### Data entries

⟨

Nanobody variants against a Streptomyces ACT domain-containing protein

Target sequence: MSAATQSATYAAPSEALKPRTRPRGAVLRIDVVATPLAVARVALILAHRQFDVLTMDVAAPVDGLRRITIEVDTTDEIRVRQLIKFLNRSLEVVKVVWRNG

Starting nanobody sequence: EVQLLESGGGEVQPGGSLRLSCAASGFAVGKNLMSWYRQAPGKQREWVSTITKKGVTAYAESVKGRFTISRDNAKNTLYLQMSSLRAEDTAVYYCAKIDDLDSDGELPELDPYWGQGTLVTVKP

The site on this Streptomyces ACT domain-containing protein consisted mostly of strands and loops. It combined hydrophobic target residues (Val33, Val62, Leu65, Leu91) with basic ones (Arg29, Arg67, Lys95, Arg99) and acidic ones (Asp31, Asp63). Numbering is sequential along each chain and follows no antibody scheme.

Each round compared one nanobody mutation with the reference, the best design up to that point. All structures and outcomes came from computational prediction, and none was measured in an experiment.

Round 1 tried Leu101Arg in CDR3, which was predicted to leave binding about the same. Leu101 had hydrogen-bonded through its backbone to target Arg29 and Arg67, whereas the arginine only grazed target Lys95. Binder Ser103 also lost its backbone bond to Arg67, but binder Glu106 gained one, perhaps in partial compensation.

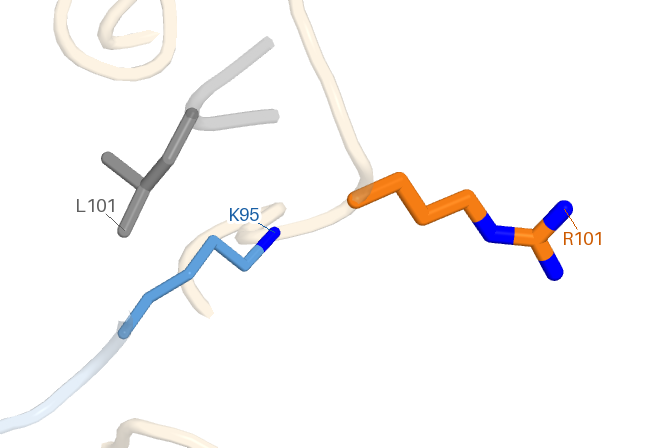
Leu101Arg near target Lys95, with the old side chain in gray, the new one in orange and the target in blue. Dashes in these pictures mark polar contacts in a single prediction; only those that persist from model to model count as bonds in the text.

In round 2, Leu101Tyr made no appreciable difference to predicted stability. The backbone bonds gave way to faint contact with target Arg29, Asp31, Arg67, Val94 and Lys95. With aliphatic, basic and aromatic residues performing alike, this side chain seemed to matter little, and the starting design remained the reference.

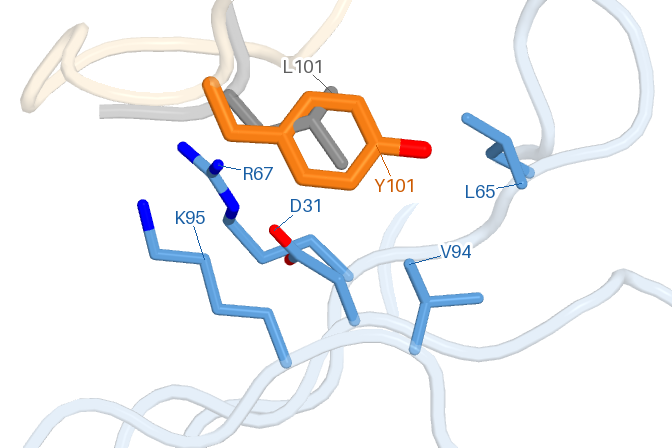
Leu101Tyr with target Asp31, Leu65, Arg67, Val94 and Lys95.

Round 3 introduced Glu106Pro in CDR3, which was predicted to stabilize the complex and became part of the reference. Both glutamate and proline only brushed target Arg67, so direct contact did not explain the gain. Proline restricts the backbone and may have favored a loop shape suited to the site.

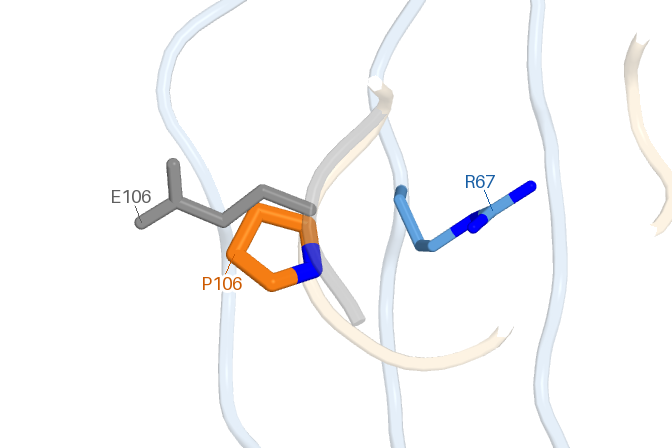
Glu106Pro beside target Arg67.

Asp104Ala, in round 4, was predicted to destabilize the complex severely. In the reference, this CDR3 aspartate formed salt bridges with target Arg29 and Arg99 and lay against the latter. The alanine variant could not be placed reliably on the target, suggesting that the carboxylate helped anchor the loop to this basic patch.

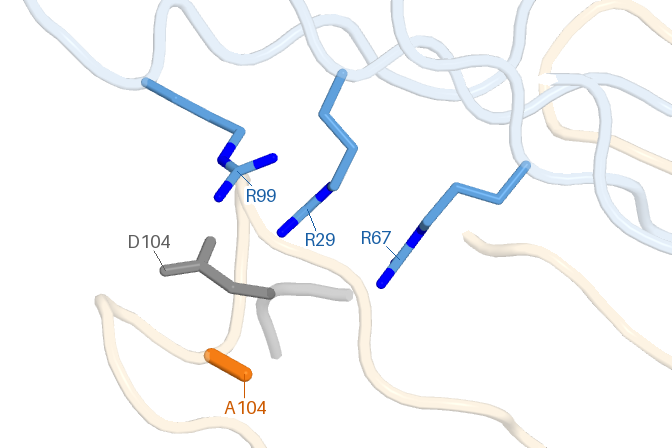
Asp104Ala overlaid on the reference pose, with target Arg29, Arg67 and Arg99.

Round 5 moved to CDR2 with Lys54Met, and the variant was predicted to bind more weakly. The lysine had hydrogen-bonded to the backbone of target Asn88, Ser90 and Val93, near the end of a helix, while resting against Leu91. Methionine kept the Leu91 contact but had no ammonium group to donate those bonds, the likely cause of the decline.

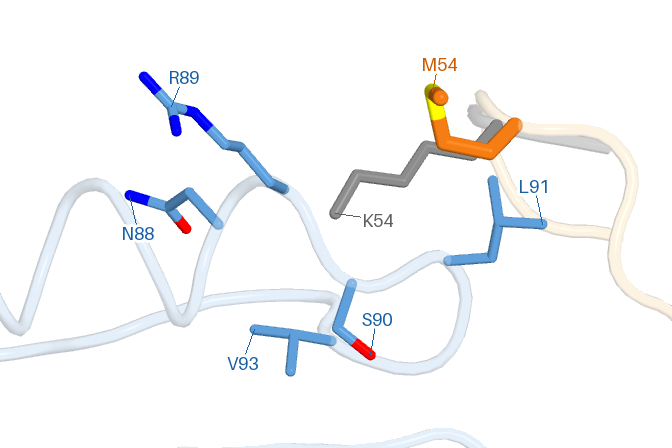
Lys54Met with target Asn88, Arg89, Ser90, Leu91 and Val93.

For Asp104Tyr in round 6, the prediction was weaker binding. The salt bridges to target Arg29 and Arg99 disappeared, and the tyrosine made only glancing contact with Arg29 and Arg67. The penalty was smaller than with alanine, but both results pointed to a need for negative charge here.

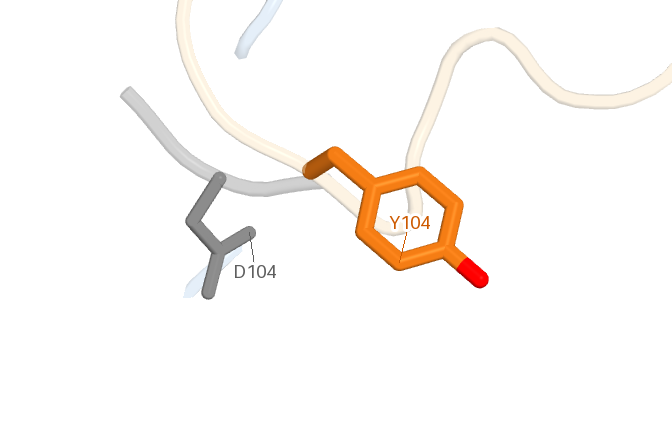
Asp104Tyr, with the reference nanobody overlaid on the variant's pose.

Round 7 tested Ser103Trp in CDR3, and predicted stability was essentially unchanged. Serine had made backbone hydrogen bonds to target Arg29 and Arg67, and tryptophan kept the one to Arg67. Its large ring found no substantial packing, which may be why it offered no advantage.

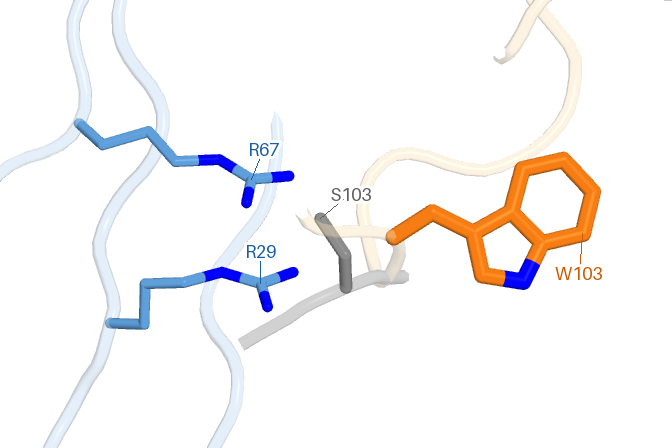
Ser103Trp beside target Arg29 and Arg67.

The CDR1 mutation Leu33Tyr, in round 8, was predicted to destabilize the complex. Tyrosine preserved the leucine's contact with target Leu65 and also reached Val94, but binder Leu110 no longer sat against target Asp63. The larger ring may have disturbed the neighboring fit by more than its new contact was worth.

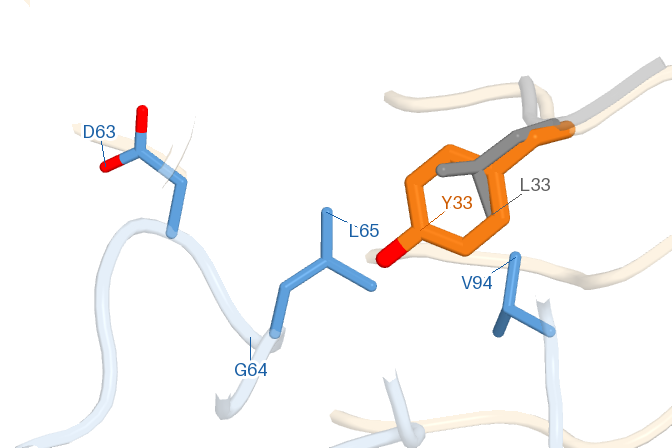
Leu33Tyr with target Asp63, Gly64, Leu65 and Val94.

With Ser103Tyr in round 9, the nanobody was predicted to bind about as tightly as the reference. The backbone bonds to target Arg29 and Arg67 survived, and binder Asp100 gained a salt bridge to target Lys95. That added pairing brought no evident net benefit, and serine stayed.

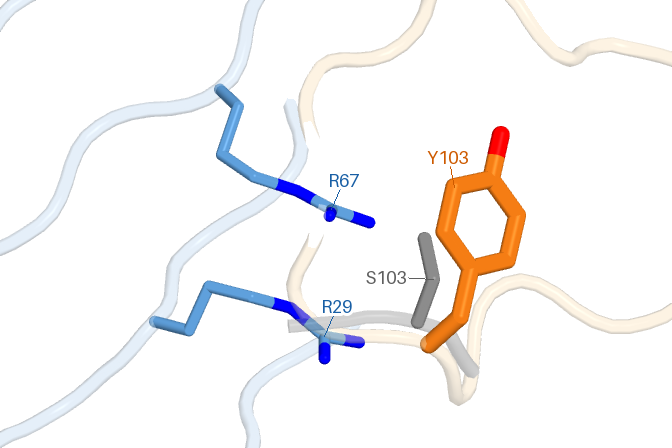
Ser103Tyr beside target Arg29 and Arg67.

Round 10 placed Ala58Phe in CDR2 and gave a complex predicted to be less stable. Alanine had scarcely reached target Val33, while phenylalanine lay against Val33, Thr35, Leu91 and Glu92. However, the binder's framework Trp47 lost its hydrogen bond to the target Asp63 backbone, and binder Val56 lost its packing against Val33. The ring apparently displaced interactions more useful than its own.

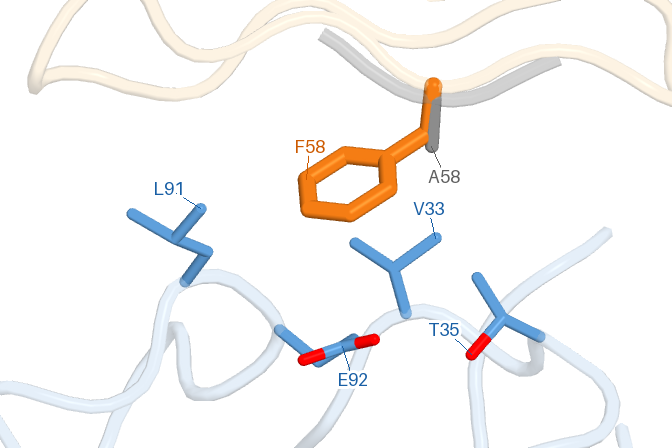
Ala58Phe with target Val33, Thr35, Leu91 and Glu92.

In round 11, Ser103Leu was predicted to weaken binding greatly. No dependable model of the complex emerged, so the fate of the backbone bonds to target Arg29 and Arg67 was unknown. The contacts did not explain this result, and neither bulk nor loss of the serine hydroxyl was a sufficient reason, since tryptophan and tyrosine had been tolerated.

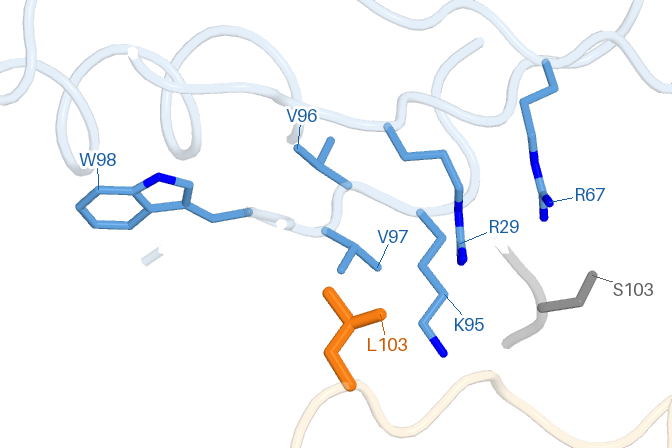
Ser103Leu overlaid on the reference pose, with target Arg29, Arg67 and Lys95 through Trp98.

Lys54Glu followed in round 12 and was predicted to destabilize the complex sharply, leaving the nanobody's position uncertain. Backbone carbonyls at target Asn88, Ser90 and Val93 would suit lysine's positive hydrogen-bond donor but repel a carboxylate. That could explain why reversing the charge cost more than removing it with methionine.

⟩

### Assignment
Leave the pictures out, and transcribe exactly the lines above starting at the one that contains "Ser103Tyr beside target Arg29 and Arg67." and ending at the one that contains "Ala58Phe with target".

### Task answer
Ser103Tyr beside target Arg29 and Arg67.

Round 10 placed Ala58Phe in CDR2 and gave a complex predicted to be less stable. Alanine had scarcely reached target Val33, while phenylalanine lay against Val33, Thr35, Leu91 and Glu92. However, the binder's framework Trp47 lost its hydrogen bond to the target Asp63 backbone, and binder Val56 lost its packing against Val33. The ring apparently displaced interactions more useful than its own.

Ala58Phe with target Val33, Thr35, Leu91 and Glu92.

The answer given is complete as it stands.